Coda CEO Shishir Mehrotra on the future of the document

Productivity tools have been a white-hot space, with new startups seeming to nab funding on a daily basis.

Coda has been one of the more impactful productivity tools, pitching a richer and deeper collaborative document builder. The startup has picked up $60 million in funding from top investors like NEA, General Catalyst, Greylock Partners and Kleiner Perkins. I recently spoke to CEO Shishir Mehrotra about how his startup has aimed to rethink the document.

Below is a quick chunk of my interview, which has been edited for length and clarity.

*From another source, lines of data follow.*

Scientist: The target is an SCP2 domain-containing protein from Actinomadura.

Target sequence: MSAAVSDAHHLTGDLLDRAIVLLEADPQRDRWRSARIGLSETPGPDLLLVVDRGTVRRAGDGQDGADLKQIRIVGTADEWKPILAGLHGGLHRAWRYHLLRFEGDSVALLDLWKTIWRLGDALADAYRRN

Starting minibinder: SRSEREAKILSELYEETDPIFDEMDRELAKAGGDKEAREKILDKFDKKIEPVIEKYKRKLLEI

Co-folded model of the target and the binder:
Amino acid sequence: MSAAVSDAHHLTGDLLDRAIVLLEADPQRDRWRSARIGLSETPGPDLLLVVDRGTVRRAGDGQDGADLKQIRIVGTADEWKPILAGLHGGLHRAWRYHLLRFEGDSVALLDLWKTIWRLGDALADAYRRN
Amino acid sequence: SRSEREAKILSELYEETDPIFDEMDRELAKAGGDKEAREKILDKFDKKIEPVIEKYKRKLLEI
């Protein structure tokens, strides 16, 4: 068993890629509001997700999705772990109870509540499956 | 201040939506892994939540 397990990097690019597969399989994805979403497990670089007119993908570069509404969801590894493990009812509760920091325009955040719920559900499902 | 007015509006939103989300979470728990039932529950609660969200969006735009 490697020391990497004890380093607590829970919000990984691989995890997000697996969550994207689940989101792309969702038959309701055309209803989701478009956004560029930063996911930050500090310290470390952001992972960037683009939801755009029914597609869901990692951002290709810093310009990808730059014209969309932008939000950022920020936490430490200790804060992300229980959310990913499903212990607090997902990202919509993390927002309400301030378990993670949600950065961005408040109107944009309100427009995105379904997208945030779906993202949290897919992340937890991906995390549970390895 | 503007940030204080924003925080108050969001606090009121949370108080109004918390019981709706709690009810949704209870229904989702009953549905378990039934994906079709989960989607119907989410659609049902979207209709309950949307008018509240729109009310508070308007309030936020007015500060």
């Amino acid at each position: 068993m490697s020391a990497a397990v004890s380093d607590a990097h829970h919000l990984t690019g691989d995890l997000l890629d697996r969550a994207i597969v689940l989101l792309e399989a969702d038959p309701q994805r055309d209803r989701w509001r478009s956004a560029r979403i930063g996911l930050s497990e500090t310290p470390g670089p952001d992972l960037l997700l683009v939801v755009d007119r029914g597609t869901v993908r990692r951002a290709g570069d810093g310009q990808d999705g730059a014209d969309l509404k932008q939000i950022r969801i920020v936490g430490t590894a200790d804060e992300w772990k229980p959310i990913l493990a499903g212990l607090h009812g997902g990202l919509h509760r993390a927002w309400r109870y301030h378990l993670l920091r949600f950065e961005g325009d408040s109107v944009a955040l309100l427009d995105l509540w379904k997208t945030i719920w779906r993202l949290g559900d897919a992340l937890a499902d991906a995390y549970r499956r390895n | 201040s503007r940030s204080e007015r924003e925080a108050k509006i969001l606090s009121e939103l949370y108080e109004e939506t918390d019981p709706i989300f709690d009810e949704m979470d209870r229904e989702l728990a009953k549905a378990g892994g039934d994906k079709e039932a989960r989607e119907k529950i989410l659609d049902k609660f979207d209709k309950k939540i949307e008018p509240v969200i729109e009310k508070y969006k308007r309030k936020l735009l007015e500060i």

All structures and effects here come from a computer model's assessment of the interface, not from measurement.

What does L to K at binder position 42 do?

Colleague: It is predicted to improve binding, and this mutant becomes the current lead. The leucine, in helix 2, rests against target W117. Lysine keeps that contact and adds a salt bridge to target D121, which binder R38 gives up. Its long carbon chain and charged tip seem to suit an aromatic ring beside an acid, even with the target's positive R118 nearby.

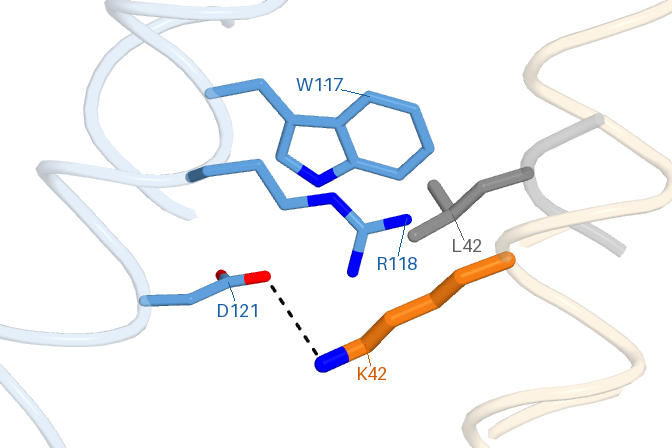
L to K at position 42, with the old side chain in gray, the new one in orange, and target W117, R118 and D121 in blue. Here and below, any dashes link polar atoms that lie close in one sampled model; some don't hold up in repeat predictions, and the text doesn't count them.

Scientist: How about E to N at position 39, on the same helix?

TechCrunch: Productivity is a very hot space right now. How has Coda shifted since you started it in 2014?

Shishir Mehrotra: You’ll find companies where what they’re doing today and what they said they were going to do at the beginning is totally different. We’re pretty close and I think you could attribute that to — if I was going to be really generous I’d say we’re prescient, and if I was being not so generous, I’d say we’re super-stubborn.

Our Series A was really interesting because my first company took almost a year to raise a half-million bucks. This one took a weekend to raise 25 million bucks. My Series A deck was 69 slides long, which I would never recommend for anybody. It was basically a series of mocks of what I thought the product was going to become, because that’s all that really mattered and that’s roughly what we’ve ended up building. So with the overall perspective of what the original vision was and what I thought the product would feel like, I think we’re pretty close.

I don’t think I expected the market to be this hot, which is I think interesting. I think when we started the company, most of what we heard was, “what’s wrong with [Microsoft] Office? Why do you want to change it?” And we mentioned it to people at gatherings and they’d give me their lists of stuff that they complain about with Office and it’s all like, “they don’t have the font I like.” Clearly, people’s imagination for what a doc could become was from what we intended to do, but if I look back now, there’s this wave of interesting companies and people doing interesting things in the space using all sorts of labels for the category and it’s just a hot space and I would not have expected that.

There are so many productivity and note-taking tools launching right now, how do you ensure that you hold an advantage?

This is a space where the last set of tools lasted us 40 years. The metaphors we use when we talk about Office or Google Docs — all of those metaphors were framed in the 1970s. There’s a running joke that if Austin Powers popped out of his freezing chamber, he wouldn’t know what music to listen to or what clothes to wear, but he could work a document, spreadsheet or presentation because VisiCalc and WordStar set the metaphors that we use today. And with that period, we basically went from the green screen version to the Windows version to the Mac version to the web version to the mobile version — but all the same metaphors. And so my sense of it is that the next set of metaphors will probably last a long time. And first-to-market, second-to-market, eighth-to-market kind of matters, but I think what matters more is whether it’s the right set of building blocks.

What’s the defensible tech among all of these no-code tools? What are the real differences between Coda and a product like Notion?

Yeah, I personally don’t really love the no-code label, but the —

Why’s that?

I mean, I don’t think that reflective of what people end up doing with a product like ours. You know, we built a new doc and if you go ask our users what they’re using it for, most of them will tell you, “I use it as a big fancy document that occasionally I do something more in.”

We use this term, we enable anyone to make a doc as powerful as an app. But the ordering of those words really matter. I think there are a lot of people out there that will say, I want to allow people to make apps as easily as docs, which sounds similar, but it’s actually quite different. And so when I hear “no-code,” that’s what I hear, I hear like, “I’m interested in making an app, how easy can you make it make it for me?” I don’t think most people think that way, I think most people think from the perspective of “I need to do a thing and if it gradually becomes complicated I’m happy to be in an environment that can adapt to it.”

So I think about the space as a new type of document that happens to encroach on application-building. It sounds similar, but in my head, they’re very different products.

I get that, but back to the differentiation.

Yeah, I think Notion is a great product, I think there’s a set of these products that mostly shipped right about when we started the company so we’ve been kind of watching them grow up and and it’s fun and inspiring to see them find fit. We’re three years younger than most of them and so we get the pleasure of learning.

I’d say there are probably a couple ways that our users would compare us with Notion. I think that the first thing people would say is the focus on the metaphor of a doc versus a wiki. It’s a very different metaphor and the patterns we picked tend to do better with teams as they scale. So taking one of our larger customers like the team at Square, they use us for lots of different things. One of the main things they use us for is one-on-ones and it’s a very natural, well-structured document, but the fact that it’s a document means it scales better into an environment like that. I think other metaphors scale to different patterns and I think wikis tend to do better with smaller teams and individuals. We have teams of thousands using Coda because it just fits better with a mental model, your wiki kind of falls apart when you get to that size.